Okay, I shall withdraw myself for sometime and make sure that next time I put something up here it isn't so horribly flawed haha...

Also, so that it isn't so hard to read next time, it would be great if someone could show me how to type all those math symbols in normal posts (I'm pretty new here).

Cheers

7. Sep 30, 2008

### Dick

If you click the mouse on some of those symbols, like the ones in Hall's post, a window should pop up with the TeX in it. You then enclose the stuff between [ tex] and [ /tex] (without the space). Like this,
$$\int \frac{1}{\sqrt{1+ u^2}}du= \int Bdx$$

8. Sep 30, 2008

### Rake-MC

I did the tex thing, but for some reason when I write more than one line of it I get a page load error. Been trying different combinations for about 40 minutes so I decided I'll try again later and post this for now.

The problem I have now is getting theta back in terms of u.

Thanks

EDIT: Hang on....... theta = arcsinh(u)?
if it's that simple I'm gonna be kicking myself!

Last edited: Sep 30, 2008
9. Sep 30, 2008

### Dick

Ok, arcsinh(u)=B*x+C. u=y'. You still have to get back to y. Sometimes the tex thing can be frustrating. But I'm not using tex, and you understand me, right?

Last edited: Sep 30, 2008
10. Sep 30, 2008

### Rake-MC

so $$y = \int sinh(Bx+C)dx = \int sinh(Bx)dx + \int Cdx = \frac{1}{B}cosh(Bx) + Cx + D$$

The only thing I'm not sure about here is whether or not I'm allowed to take the C out of the sinh function, I think I am allowed to because it's an arbitrary constant. However if I'm not allowed to, I might need a helping hand in doing the integral because I'm not sure how I'd go about it.
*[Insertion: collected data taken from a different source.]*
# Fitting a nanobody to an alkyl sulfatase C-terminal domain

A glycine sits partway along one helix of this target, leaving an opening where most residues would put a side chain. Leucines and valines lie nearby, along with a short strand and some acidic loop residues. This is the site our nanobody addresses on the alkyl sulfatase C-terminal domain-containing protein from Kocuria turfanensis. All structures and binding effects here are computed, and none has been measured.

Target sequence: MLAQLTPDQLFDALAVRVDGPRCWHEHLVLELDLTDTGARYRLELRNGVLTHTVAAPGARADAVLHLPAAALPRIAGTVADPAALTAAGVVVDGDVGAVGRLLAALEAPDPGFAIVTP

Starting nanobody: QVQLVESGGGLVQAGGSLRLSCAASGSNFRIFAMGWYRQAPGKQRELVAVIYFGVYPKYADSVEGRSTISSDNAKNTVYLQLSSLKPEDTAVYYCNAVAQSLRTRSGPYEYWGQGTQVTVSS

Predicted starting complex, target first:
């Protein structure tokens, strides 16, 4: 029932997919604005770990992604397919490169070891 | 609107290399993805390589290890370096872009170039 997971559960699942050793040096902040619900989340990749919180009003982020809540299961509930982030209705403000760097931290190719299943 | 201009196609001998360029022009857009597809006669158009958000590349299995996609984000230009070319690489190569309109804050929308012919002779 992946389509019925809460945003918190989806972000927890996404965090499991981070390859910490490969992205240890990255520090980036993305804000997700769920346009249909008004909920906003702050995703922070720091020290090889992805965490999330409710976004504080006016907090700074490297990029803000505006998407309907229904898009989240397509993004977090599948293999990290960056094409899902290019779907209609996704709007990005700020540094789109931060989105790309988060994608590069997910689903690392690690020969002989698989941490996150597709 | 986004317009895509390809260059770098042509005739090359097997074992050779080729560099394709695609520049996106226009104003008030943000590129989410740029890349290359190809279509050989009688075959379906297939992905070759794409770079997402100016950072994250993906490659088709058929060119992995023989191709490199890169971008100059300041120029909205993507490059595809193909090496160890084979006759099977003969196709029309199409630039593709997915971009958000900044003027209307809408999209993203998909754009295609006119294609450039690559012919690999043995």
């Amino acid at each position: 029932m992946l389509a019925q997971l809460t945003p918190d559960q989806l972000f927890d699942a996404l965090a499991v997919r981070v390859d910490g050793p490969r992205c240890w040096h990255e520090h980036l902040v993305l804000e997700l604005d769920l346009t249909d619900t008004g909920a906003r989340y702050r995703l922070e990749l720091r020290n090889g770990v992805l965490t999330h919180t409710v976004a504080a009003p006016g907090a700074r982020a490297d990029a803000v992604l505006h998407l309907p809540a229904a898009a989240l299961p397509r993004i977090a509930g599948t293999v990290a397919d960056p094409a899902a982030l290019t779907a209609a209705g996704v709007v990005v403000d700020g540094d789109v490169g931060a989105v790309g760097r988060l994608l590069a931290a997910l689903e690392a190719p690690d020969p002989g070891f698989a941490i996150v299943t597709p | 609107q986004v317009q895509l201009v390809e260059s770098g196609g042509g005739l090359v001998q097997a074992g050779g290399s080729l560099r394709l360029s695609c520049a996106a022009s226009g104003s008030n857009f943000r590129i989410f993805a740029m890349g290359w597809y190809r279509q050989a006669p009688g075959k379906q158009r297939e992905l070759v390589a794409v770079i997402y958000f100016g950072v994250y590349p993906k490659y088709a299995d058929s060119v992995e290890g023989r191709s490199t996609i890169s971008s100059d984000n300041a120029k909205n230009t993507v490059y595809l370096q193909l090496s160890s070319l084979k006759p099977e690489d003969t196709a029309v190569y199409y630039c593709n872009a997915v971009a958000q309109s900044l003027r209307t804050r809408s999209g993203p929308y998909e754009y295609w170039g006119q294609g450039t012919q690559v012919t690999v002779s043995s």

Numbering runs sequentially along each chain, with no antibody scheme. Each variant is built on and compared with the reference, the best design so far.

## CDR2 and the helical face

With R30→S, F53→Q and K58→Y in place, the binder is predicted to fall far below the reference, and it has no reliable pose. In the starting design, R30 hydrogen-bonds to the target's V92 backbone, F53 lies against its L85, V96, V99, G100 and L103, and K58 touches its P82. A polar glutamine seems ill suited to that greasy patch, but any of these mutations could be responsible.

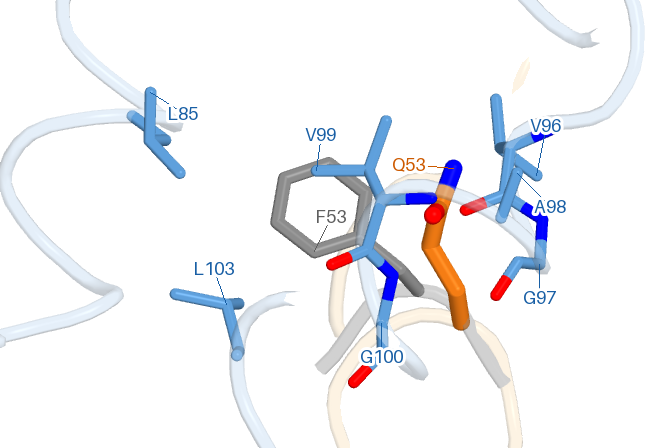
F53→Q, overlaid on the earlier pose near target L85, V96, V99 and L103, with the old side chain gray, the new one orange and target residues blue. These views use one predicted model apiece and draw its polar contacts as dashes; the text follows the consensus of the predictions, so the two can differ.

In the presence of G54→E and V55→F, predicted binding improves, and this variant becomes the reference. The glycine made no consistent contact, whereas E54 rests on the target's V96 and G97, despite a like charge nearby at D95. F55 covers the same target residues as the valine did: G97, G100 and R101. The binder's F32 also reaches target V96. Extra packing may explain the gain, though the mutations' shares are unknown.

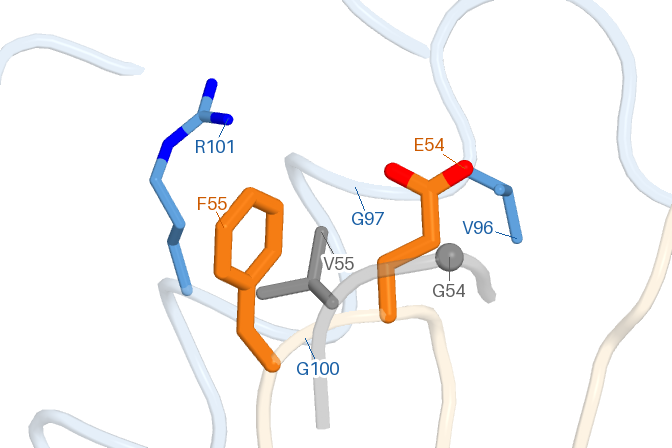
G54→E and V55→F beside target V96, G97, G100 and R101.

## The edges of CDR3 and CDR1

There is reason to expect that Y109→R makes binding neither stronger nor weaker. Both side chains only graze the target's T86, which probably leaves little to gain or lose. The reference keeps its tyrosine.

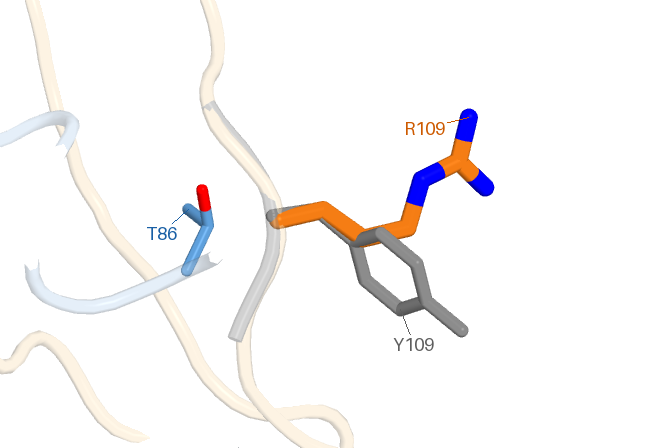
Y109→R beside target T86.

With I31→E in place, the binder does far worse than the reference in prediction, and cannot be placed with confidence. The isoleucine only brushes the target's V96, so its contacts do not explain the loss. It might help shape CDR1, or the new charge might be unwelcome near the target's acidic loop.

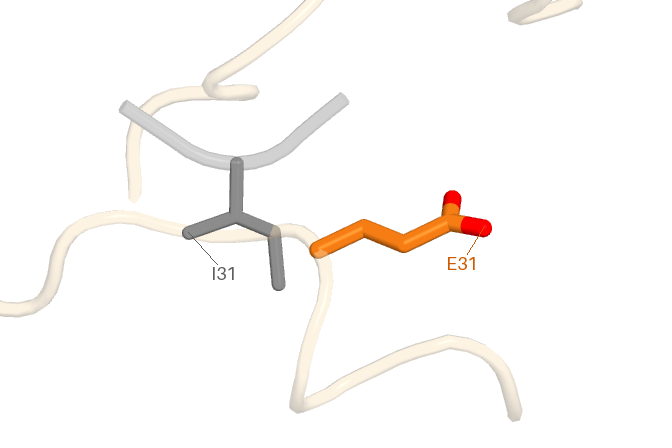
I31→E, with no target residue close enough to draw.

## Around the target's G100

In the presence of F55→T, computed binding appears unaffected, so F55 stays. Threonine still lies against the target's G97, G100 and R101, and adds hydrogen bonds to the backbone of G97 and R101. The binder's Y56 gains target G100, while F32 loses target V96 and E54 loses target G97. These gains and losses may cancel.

Pretty sure this is correct though, and I do have the correct number of constants!

11. Sep 30, 2008

### Dick

You aren't allowed to take C outside of the sinh. You have to live with that. Can't you still integrate sinh(Bx+C) without making that mistake? Just substitute u=Bx+C and integrate.

12. Sep 30, 2008

### Rake-MC

Okay hopefully this is the last time..

$$dx = \frac{du}{B}$$

$$y = \int sinh(u)dx \int \frac{1}{B} sinh(u)du = \frac{1}{B} cosh(u) + D = \frac{1}{B} cosh(Bx + C) + D$$

Thanks for being so patient, I know this is really frustrating!!

13. Sep 30, 2008

### Dick

It's not half as frustrating as most. In fact, it's not frustrating at all. Yes, y=cosh(Bx+C)/B+D. If you have any doubts, put it back into the ODE and try it. The only thing frustrating here is that I have to keep scrolling my pages back and forth because of your oversized scans.

Last edited: Sep 30, 2008
14. Oct 2, 2008

### jeffreylze

Referring to part (a) , I dont quite get it. If F'(x) = f(x), how do you solve the integral f(t) dt to get f(x)? Mine giving me a headstart to this? Thanks

15. Oct 2, 2008

### Dick

To get the integral of f(t) from 0 to x, you find an antiderivative F (such that F'=f) and evaluate F(x)-F(0), right? So the derivative of that integral is f(x).